Le successive indagini sulle tracce degli aggressori hanno portato gli investigatori nei giorni scorsi anche a Roma, dove i controlli sono stati eseguiti con l’ausilio della locale Squadra Mobile, per poi tornare sabato sera, 10 febbraio, di nuovo a Terni, dove i due sono stati arrestati, come da ordinanza di custodia cautelare in carcere, emessa dal GIP di Terni venerdì 9 febbraio, su richiesta della Procura della Repubblica.

Gli agenti della Mobile hanno effettuato un servizio di appostamento e pedinamento nei confronti della moglie del 25enne, che li ha portati direttamente sul luogo dove ha incontrato i due e li ha fatti salire in auto, alla periferia della città.

Nonostante l’alt intimato dalla Polizia di Stato, la donna alla guida non si è fermata, ma anzi ha proseguito la corsa, andando a sbattere contro l’auto degli agenti della Squadra Mobile che nel frattempo l’avevano sorpassata, causando lesioni ad uno di loro giudicate guaribili in 7 giorni.

Nell’auto, nella disponibilità della donna viene trovato un coltello, mentre un altro viene rinvenuto addosso al marito, il terzo tunisino viene trovato in possesso di una tessera sanitaria di cui ne era stato denunciato il furto, avvenuto la stessa sera nell’appartamento dove era successa l’aggressione.

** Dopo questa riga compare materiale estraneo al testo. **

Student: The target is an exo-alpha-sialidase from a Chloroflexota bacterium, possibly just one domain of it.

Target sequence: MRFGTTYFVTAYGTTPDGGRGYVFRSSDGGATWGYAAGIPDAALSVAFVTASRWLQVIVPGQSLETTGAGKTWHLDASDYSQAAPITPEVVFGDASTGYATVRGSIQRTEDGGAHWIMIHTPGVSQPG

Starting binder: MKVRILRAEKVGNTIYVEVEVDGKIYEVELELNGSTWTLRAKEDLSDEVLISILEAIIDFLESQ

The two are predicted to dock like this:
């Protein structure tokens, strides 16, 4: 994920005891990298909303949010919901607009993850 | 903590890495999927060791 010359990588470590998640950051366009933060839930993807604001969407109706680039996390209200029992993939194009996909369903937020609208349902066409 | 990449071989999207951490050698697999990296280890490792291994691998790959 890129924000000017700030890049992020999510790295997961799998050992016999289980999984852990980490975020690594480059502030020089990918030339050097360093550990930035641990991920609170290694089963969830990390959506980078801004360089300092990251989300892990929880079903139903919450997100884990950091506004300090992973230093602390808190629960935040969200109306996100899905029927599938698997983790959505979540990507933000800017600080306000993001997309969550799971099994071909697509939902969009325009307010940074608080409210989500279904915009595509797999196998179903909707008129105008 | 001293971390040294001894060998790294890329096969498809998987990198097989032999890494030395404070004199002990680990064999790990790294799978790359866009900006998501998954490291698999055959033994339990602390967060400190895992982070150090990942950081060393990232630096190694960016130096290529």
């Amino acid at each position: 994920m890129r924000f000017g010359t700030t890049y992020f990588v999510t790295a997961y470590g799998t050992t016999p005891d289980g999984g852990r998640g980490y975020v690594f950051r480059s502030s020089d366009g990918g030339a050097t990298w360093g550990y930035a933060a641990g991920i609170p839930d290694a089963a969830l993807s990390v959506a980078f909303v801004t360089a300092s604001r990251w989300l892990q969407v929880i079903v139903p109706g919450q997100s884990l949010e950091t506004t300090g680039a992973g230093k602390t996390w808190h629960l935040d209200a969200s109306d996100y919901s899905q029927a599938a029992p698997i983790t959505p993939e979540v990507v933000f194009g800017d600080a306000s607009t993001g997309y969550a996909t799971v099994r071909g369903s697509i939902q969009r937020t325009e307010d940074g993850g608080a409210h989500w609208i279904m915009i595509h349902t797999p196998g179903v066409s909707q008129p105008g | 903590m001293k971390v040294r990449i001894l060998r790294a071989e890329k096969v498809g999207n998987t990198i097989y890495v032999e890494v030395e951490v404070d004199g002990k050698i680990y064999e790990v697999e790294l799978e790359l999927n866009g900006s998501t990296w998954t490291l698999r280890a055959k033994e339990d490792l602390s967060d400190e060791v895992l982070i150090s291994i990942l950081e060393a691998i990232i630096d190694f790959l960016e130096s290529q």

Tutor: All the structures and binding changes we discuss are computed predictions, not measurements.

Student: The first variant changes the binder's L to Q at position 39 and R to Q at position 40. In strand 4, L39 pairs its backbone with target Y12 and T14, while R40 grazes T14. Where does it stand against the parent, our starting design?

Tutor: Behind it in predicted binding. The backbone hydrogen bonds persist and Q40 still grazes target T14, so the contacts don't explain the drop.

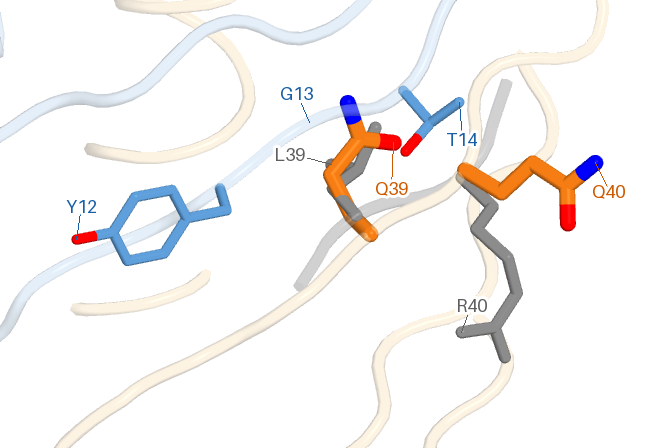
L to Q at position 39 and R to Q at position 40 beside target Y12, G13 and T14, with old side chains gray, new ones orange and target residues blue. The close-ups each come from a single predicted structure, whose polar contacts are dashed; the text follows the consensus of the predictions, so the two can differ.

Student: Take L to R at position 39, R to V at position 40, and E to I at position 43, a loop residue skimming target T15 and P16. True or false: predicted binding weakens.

I tre sono stati portati in questura dove i due uomini sono stati arrestati per lesioni aggravate; inoltre, la donna è stata denunciata insieme al marito per possesso di armi o di oggetti atti ad offendere e l’altro uomo per ricettazione.

Una denuncia per detenzione ai fini di spaccio è scattata anche per la vittima, in quanto, in ospedale, dai vestiti sono saltati fuori 9 involucri, contenenti cocaina per oltre 7 grammi.